Mestre da farinha e da simplicidade, o paraense Benedito Batista da Silva, 70, o Seu Bené, esteve em Belo Horizonte no último sábado (27), onde compartilhou com um grupo de integrantes do curso Sobre o Tempo – promovido pela Guaja Casa– um pouco do que aprendeu em mais de seis décadas de trabalho na lavoura de mandioca. Aqui ele apresentou também o que sabe fazer de melhor: três versões do produto, avaliado como o melhor do mundo durante um evento realizado pela rede de “slow-food” Terra Madre, em Turim. na Itália, em 2007.

Dois anos antes de obter tamanho reconhecimento, Seu Bené já era conhecido como o “professor da farinha”, em razão de um documentário feito por Manuel Carvalho e pela chef e presidente do Instituto Maniva, Teresa Corção. O vídeo, que apresenta Seu Bené e o catarinense Fermínio Nascimento como dois importantes representantes da produção artesanal desse tipo de alimento, contribuiu para que ele recebesse o convite para fazer a viagem a Turim, depois retratada em outro filme, “Seu Bené Vai pra Itália”, também concebido por aquela mesma dupla.

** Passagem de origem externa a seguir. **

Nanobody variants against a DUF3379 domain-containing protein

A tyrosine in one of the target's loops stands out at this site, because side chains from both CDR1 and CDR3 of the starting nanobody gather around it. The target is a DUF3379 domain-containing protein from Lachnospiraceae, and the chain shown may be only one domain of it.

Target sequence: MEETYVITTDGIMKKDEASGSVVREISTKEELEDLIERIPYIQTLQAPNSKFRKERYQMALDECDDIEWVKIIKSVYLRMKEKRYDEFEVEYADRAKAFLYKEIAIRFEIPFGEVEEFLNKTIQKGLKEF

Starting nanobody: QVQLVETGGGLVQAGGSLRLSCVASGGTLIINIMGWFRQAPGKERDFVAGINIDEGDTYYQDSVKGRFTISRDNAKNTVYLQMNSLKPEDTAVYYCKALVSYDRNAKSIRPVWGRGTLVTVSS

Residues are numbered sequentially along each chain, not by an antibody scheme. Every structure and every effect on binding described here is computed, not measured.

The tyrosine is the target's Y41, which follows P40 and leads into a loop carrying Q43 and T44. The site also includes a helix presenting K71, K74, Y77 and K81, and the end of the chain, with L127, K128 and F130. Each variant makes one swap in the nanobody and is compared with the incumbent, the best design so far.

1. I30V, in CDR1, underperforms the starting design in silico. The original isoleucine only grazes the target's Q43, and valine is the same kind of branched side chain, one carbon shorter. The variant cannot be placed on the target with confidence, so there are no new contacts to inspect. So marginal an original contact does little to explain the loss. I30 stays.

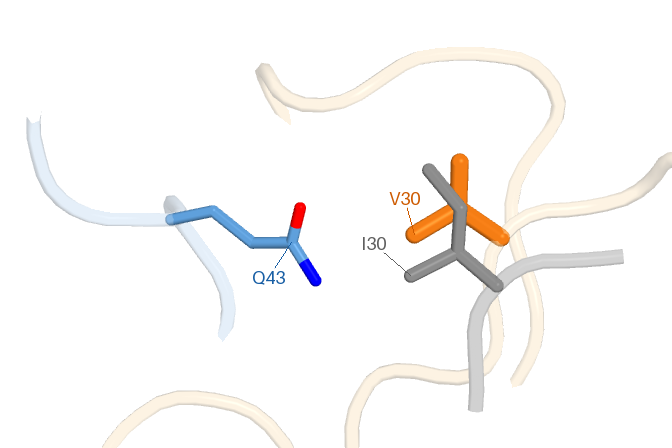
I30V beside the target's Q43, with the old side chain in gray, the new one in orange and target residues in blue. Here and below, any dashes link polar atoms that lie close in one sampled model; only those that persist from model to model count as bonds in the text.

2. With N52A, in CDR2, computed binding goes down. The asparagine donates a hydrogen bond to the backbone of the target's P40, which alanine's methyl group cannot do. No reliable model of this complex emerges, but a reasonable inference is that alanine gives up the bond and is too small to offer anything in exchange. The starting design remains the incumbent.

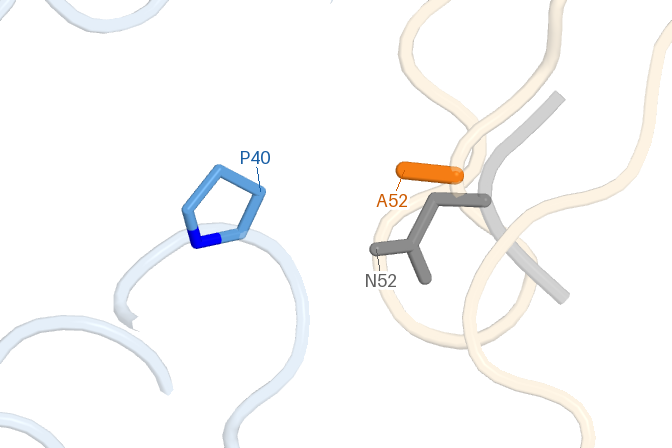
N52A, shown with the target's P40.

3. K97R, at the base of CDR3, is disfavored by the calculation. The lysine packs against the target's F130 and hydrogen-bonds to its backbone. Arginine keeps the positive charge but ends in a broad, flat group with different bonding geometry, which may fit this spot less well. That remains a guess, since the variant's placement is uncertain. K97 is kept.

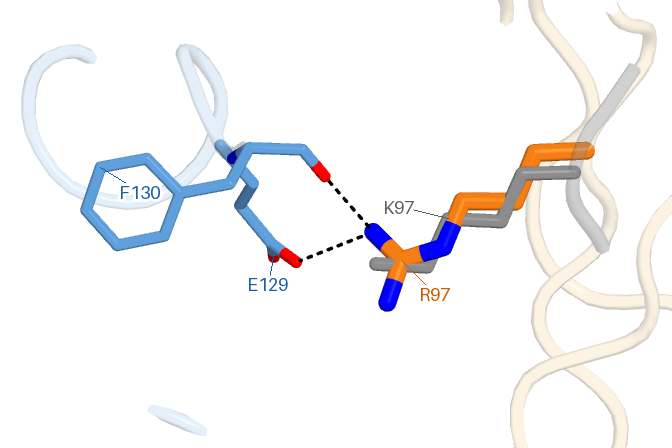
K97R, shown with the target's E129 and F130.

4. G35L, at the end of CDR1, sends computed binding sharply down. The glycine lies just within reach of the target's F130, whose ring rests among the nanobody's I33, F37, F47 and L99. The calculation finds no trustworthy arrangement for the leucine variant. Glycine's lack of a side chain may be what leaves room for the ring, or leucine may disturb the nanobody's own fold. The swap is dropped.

Mais recentemente, em 2015, foi a vez de a chef e documentarista paraense Maria Zienhe Caramêz de Castro, atualmente radicada na capital mineira, visitar o agricultor em sua roça localizada próxima de Bragança, município que fica a 228 km de Belém (PA). O encontro resultou num novo documentário, “Deixa Eu Lhe Dizer”, que foi exibido no último fim de semana e mostra um recorte do cotidiano do personagem, que é aclamado por perpetuar procedimentos na produção da farinha que são oriundos da cultura indígena do Norte do país.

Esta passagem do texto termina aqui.